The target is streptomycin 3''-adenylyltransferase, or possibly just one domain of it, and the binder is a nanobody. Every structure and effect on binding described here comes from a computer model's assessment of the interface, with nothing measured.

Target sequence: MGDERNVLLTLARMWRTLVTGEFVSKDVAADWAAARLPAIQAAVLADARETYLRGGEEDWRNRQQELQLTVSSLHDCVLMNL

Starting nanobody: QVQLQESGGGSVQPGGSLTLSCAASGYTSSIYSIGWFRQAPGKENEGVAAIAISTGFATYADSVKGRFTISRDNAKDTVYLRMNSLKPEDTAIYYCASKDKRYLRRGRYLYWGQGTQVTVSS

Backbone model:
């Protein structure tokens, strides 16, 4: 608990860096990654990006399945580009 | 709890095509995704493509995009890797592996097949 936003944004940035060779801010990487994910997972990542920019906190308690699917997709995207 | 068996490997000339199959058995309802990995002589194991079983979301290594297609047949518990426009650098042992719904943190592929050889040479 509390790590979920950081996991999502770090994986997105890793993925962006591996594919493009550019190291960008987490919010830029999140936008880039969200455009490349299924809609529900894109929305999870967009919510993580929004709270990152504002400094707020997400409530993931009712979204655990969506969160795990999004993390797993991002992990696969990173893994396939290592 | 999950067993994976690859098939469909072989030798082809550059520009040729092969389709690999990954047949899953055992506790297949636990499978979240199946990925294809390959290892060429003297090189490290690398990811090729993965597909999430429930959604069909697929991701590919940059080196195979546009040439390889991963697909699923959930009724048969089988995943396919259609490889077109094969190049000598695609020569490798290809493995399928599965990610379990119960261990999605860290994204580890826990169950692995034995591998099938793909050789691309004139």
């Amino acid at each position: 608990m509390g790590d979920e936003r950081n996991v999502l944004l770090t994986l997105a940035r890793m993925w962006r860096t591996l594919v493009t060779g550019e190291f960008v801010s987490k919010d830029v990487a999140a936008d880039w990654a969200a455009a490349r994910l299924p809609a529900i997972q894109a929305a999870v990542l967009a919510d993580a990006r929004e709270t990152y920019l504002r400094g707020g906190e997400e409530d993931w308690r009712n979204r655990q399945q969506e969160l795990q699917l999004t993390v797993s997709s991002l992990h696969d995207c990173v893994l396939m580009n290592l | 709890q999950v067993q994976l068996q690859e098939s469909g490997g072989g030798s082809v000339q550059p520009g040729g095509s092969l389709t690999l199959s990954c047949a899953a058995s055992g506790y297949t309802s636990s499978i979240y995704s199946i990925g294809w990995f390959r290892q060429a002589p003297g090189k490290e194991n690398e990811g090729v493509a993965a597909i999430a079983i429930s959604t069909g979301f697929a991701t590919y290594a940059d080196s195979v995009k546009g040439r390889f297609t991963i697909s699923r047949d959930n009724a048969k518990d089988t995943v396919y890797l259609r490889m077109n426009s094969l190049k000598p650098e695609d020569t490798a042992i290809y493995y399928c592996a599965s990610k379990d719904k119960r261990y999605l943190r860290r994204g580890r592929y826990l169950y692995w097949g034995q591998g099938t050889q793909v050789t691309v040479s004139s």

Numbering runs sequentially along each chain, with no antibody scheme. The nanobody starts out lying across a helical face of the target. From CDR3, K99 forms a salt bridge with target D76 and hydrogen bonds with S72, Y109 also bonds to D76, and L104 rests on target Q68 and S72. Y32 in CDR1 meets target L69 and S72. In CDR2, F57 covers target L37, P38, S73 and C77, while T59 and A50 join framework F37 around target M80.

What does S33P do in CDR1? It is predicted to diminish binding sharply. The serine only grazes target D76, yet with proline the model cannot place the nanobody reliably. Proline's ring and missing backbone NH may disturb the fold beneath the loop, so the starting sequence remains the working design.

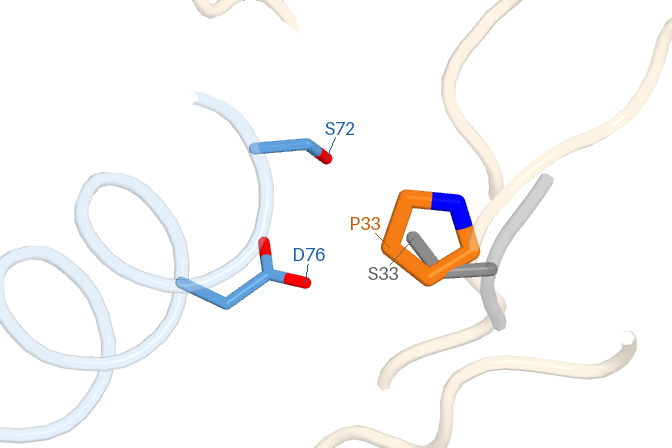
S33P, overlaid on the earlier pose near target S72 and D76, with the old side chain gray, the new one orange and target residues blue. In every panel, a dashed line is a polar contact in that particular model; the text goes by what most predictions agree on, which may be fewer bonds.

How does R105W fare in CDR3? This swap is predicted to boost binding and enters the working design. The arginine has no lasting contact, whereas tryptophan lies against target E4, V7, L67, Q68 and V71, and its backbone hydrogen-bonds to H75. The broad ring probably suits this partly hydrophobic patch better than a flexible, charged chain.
________
What you are asked to do: What's needed is an exact copy of every entry, free of pictures.

Response box:
The target is streptomycin 3''-adenylyltransferase, or possibly just one domain of it, and the binder is a nanobody. Every structure and effect on binding described here comes from a computer model's assessment of the interface, with nothing measured.

Target sequence: MGDERNVLLTLARMWRTLVTGEFVSKDVAADWAAARLPAIQAAVLADARETYLRGGEEDWRNRQQELQLTVSSLHDCVLMNL

Starting nanobody: QVQLQESGGGSVQPGGSLTLSCAASGYTSSIYSIGWFRQAPGKENEGVAAIAISTGFATYADSVKGRFTISRDNAKDTVYLRMNSLKPEDTAIYYCASKDKRYLRRGRYLYWGQGTQVTVSS

Backbone model:
């Protein structure tokens, strides 16, 4: 608990860096990654990006399945580009 | 709890095509995704493509995009890797592996097949 936003944004940035060779801010990487994910997972990542920019906190308690699917997709995207 | 068996490997000339199959058995309802990995002589194991079983979301290594297609047949518990426009650098042992719904943190592929050889040479 509390790590979920950081996991999502770090994986997105890793993925962006591996594919493009550019190291960008987490919010830029999140936008880039969200455009490349299924809609529900894109929305999870967009919510993580929004709270990152504002400094707020997400409530993931009712979204655990969506969160795990999004993390797993991002992990696969990173893994396939290592 | 999950067993994976690859098939469909072989030798082809550059520009040729092969389709690999990954047949899953055992506790297949636990499978979240199946990925294809390959290892060429003297090189490290690398990811090729993965597909999430429930959604069909697929991701590919940059080196195979546009040439390889991963697909699923959930009724048969089988995943396919259609490889077109094969190049000598695609020569490798290809493995399928599965990610379990119960261990999605860290994204580890826990169950692995034995591998099938793909050789691309004139």
């Amino acid at each position: 608990m509390g790590d979920e936003r950081n996991v999502l944004l770090t994986l997105a940035r890793m993925w962006r860096t591996l594919v493009t060779g550019e190291f960008v801010s987490k919010d830029v990487a999140a936008d880039w990654a969200a455009a490349r994910l299924p809609a529900i997972q894109a929305a999870v990542l967009a919510d993580a990006r929004e709270t990152y920019l504002r400094g707020g906190e997400e409530d993931w308690r009712n979204r655990q399945q969506e969160l795990q699917l999004t993390v797993s997709s991002l992990h696969d995207c990173v893994l396939m580009n290592l | 709890q999950v067993q994976l068996q690859e098939s469909g490997g072989g030798s082809v000339q550059p520009g040729g095509s092969l389709t690999l199959s990954c047949a899953a058995s055992g506790y297949t309802s636990s499978i979240y995704s199946i990925g294809w990995f390959r290892q060429a002589p003297g090189k490290e194991n690398e990811g090729v493509a993965a597909i999430a079983i429930s959604t069909g979301f697929a991701t590919y290594a940059d080196s195979v995009k546009g040439r390889f297609t991963i697909s699923r047949d959930n009724a048969k518990d089988t995943v396919y890797l259609r490889m077109n426009s094969l190049k000598p650098e695609d020569t490798a042992i290809y493995y399928c592996a599965s990610k379990d719904k119960r261990y999605l943190r860290r994204g580890r592929y826990l169950y692995w097949g034995q591998g099938t050889q793909v050789t691309v040479s004139s």

Numbering runs sequentially along each chain, with no antibody scheme. The nanobody starts out lying across a helical face of the target. From CDR3, K99 forms a salt bridge with target D76 and hydrogen bonds with S72, Y109 also bonds to D76, and L104 rests on target Q68 and S72. Y32 in CDR1 meets target L69 and S72. In CDR2, F57 covers target L37, P38, S73 and C77, while T59 and A50 join framework F37 around target M80.

What does S33P do in CDR1? It is predicted to diminish binding sharply. The serine only grazes target D76, yet with proline the model cannot place the nanobody reliably. Proline's ring and missing backbone NH may disturb the fold beneath the loop, so the starting sequence remains the working design.

S33P, overlaid on the earlier pose near target S72 and D76, with the old side chain gray, the new one orange and target residues blue. In every panel, a dashed line is a polar contact in that particular model; the text goes by what most predictions agree on, which may be fewer bonds.

How does R105W fare in CDR3? This swap is predicted to boost binding and enters the working design. The arginine has no lasting contact, whereas tryptophan lies against target E4, V7, L67, Q68 and V71, and its backbone hydrogen-bonds to H75. The broad ring probably suits this partly hydrophobic patch better than a flexible, charged chain.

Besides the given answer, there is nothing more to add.